Dataset items
※ ※ ※
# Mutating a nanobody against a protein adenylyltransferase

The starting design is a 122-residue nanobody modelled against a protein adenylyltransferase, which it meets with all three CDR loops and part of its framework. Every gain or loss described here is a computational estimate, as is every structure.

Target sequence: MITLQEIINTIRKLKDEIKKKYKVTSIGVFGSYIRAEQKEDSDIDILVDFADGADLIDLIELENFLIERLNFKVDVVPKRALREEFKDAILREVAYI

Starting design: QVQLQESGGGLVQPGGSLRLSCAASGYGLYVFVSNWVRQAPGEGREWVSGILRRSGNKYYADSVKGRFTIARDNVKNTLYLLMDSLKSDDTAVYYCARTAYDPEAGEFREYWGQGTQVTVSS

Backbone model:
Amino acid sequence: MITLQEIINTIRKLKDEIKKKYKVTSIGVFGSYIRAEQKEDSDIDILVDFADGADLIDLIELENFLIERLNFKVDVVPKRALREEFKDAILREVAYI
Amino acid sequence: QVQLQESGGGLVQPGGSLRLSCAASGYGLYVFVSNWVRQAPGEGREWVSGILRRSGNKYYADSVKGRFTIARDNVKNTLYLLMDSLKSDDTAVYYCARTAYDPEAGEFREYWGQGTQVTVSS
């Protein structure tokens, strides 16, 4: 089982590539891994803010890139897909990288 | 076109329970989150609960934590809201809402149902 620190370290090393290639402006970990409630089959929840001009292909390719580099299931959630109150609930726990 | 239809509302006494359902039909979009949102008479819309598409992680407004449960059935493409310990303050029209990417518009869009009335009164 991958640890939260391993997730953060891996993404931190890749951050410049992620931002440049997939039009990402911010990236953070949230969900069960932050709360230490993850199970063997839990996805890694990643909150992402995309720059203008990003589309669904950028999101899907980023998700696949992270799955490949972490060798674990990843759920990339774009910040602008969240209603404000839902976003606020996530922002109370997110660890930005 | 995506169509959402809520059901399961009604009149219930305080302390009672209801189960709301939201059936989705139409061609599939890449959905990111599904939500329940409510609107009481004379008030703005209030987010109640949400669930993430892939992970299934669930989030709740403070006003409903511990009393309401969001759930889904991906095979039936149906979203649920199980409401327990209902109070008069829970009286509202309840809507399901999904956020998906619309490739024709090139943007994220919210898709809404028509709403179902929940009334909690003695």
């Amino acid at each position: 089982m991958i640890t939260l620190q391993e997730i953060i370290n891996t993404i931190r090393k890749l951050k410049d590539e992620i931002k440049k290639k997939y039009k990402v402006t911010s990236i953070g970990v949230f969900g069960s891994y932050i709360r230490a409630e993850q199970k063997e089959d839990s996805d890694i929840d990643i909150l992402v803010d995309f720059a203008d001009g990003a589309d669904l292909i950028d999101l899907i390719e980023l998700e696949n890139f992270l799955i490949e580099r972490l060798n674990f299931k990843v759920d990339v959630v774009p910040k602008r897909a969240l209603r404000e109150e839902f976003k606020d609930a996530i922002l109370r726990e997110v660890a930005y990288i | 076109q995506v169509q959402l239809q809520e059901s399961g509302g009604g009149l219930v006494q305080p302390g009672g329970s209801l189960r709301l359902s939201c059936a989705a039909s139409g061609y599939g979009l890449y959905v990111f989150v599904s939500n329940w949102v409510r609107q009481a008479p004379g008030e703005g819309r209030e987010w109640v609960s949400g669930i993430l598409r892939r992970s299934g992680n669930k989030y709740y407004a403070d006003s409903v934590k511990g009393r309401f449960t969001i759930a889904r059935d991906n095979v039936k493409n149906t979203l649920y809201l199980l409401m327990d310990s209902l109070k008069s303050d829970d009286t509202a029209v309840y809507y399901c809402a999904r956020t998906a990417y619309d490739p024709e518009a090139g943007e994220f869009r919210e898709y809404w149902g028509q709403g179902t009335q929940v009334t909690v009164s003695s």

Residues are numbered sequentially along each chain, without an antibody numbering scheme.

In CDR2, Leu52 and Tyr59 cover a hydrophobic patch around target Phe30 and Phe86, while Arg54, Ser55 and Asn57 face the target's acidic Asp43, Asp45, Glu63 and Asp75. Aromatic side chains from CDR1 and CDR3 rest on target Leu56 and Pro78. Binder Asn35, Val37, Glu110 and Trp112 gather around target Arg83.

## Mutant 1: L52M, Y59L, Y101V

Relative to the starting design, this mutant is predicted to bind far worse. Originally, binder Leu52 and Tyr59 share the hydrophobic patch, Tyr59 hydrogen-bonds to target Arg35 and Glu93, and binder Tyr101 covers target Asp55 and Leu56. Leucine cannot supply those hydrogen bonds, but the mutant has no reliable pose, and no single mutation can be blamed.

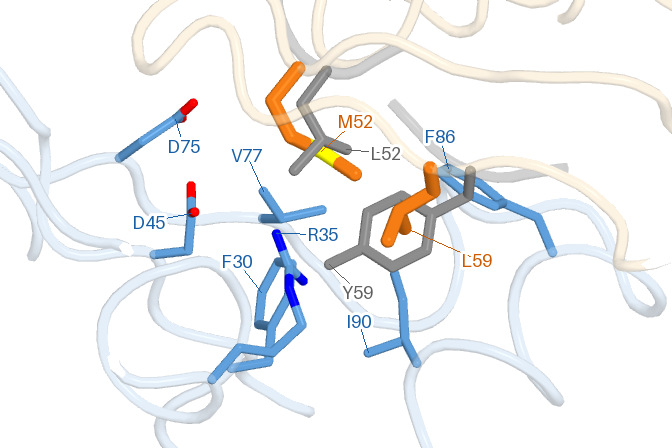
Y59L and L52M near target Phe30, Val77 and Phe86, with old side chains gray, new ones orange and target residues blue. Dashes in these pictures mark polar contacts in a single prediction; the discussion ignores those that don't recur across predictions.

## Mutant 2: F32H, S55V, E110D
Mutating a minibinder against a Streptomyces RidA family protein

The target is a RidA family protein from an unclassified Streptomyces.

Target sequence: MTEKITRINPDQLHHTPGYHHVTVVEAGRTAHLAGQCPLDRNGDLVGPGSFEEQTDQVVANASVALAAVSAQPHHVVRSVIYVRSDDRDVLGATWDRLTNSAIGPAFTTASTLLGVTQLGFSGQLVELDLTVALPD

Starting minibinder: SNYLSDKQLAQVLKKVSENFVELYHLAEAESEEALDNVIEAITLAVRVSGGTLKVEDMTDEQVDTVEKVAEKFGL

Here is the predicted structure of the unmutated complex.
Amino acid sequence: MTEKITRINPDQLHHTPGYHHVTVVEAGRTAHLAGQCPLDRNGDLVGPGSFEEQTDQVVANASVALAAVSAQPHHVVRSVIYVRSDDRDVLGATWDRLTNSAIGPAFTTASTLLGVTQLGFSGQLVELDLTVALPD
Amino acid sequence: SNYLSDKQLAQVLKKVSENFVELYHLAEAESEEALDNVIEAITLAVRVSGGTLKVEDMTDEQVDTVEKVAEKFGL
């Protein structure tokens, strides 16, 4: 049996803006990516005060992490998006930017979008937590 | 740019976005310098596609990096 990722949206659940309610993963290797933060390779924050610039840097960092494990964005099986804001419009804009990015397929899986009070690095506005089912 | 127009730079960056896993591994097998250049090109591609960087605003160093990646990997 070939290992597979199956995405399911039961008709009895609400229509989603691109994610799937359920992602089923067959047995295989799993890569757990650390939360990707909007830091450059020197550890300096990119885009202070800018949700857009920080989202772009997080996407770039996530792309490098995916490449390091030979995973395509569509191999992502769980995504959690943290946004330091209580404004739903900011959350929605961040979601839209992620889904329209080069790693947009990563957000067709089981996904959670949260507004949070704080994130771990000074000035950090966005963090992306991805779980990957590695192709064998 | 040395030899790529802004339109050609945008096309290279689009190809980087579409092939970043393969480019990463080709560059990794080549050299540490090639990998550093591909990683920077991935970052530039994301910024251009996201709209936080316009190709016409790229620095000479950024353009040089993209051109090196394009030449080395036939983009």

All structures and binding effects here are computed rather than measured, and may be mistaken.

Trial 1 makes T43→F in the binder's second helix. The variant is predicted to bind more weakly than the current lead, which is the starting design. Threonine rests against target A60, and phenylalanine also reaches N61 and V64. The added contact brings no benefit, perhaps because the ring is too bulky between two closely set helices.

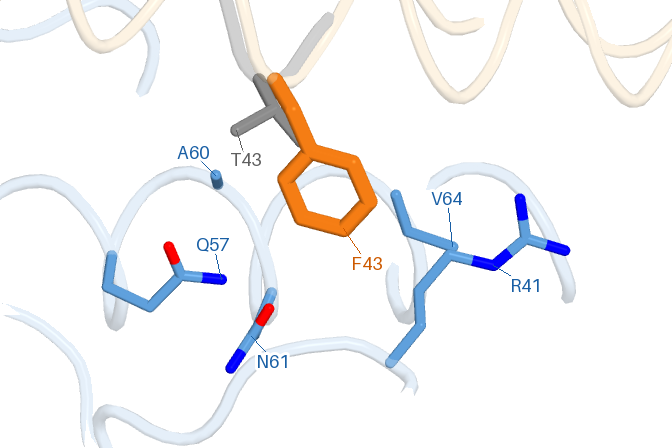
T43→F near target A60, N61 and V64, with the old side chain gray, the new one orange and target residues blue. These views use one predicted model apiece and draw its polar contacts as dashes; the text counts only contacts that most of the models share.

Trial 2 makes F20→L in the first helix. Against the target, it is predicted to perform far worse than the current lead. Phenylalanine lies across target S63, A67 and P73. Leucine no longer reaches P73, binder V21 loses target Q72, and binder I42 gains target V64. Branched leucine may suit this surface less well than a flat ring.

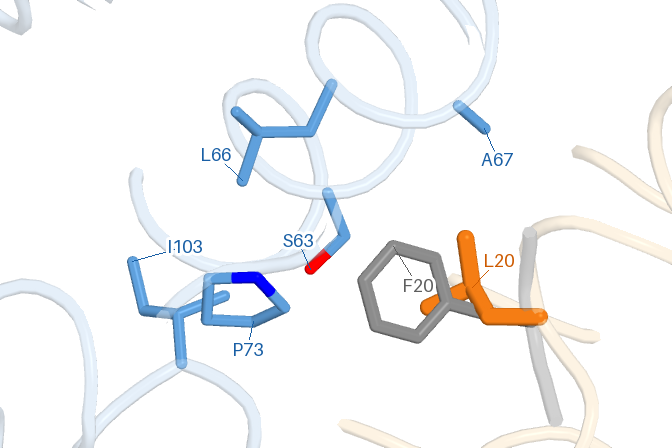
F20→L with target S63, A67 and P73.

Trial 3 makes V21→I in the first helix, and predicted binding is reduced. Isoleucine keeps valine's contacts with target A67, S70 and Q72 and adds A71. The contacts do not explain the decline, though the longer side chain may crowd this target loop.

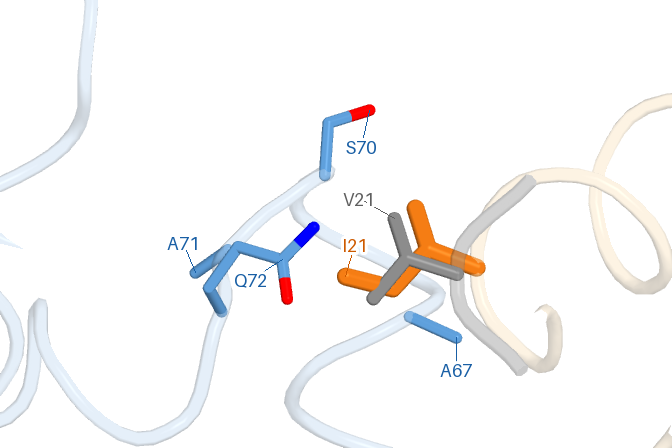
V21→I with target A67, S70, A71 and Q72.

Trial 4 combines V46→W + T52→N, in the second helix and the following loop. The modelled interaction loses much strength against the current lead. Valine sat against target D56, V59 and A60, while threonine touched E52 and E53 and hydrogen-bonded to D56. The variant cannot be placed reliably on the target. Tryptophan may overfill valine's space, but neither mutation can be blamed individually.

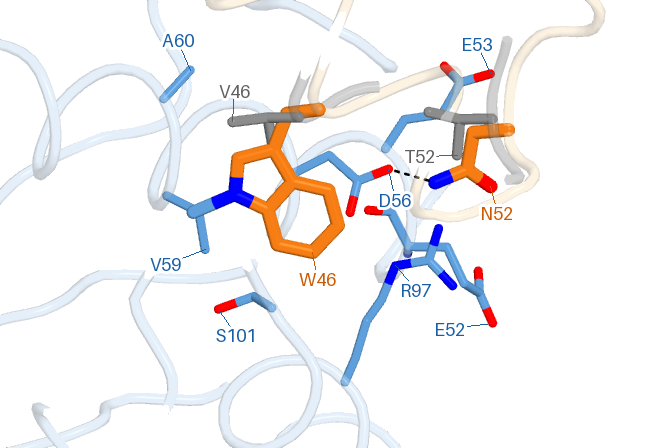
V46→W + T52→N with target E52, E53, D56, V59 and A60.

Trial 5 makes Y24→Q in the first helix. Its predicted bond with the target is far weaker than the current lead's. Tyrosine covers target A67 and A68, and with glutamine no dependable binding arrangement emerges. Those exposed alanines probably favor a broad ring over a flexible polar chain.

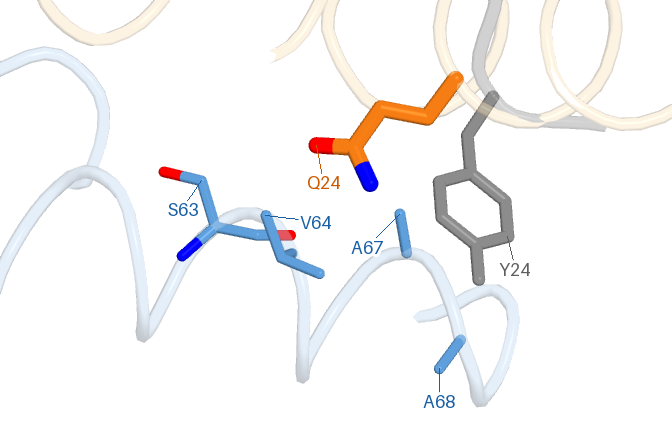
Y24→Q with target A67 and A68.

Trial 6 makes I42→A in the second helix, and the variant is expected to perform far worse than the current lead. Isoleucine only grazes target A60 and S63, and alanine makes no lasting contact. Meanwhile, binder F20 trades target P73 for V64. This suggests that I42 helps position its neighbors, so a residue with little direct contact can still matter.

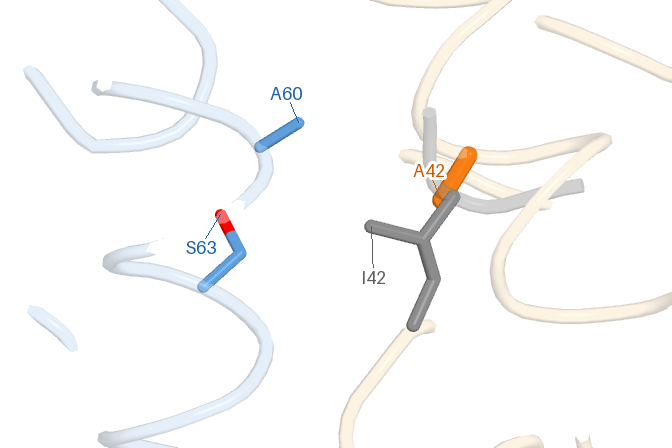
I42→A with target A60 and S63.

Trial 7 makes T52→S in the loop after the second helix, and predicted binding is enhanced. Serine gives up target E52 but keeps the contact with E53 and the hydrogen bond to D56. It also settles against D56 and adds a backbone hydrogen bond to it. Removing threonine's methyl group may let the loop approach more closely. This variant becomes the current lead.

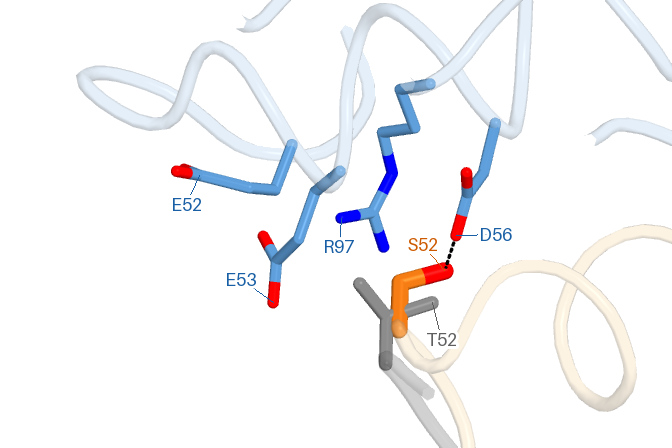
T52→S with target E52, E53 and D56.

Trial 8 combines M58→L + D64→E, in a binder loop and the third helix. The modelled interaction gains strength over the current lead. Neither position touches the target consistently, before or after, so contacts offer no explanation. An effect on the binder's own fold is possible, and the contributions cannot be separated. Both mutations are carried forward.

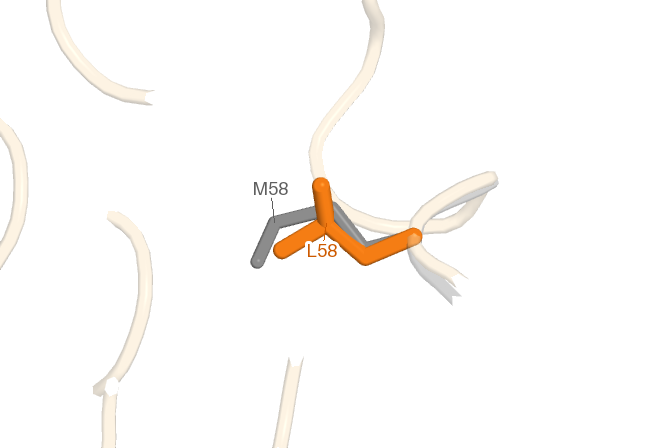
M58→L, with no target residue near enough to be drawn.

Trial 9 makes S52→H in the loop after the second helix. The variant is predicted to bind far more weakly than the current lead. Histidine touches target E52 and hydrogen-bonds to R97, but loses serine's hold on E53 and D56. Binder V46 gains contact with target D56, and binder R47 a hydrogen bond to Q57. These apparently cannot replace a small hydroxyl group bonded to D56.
※ ※ ※
» **WORK ITEM**
At the line containing "M58→L, with no", start copying. Continue exactly through the final line of the entries above and stop there.

» **YOUR SOLUTION**
M58→L, with no target residue near enough to be drawn.

Trial 9 makes S52→H in the loop after the second helix. The variant is predicted to bind far more weakly than the current lead. Histidine touches target E52 and hydrogen-bonds to R97, but loses serine's hold on E53 and D56. Binder V46 gains contact with target D56, and binder R47 a hydrogen bond to Q57. These apparently cannot replace a small hydroxyl group bonded to D56.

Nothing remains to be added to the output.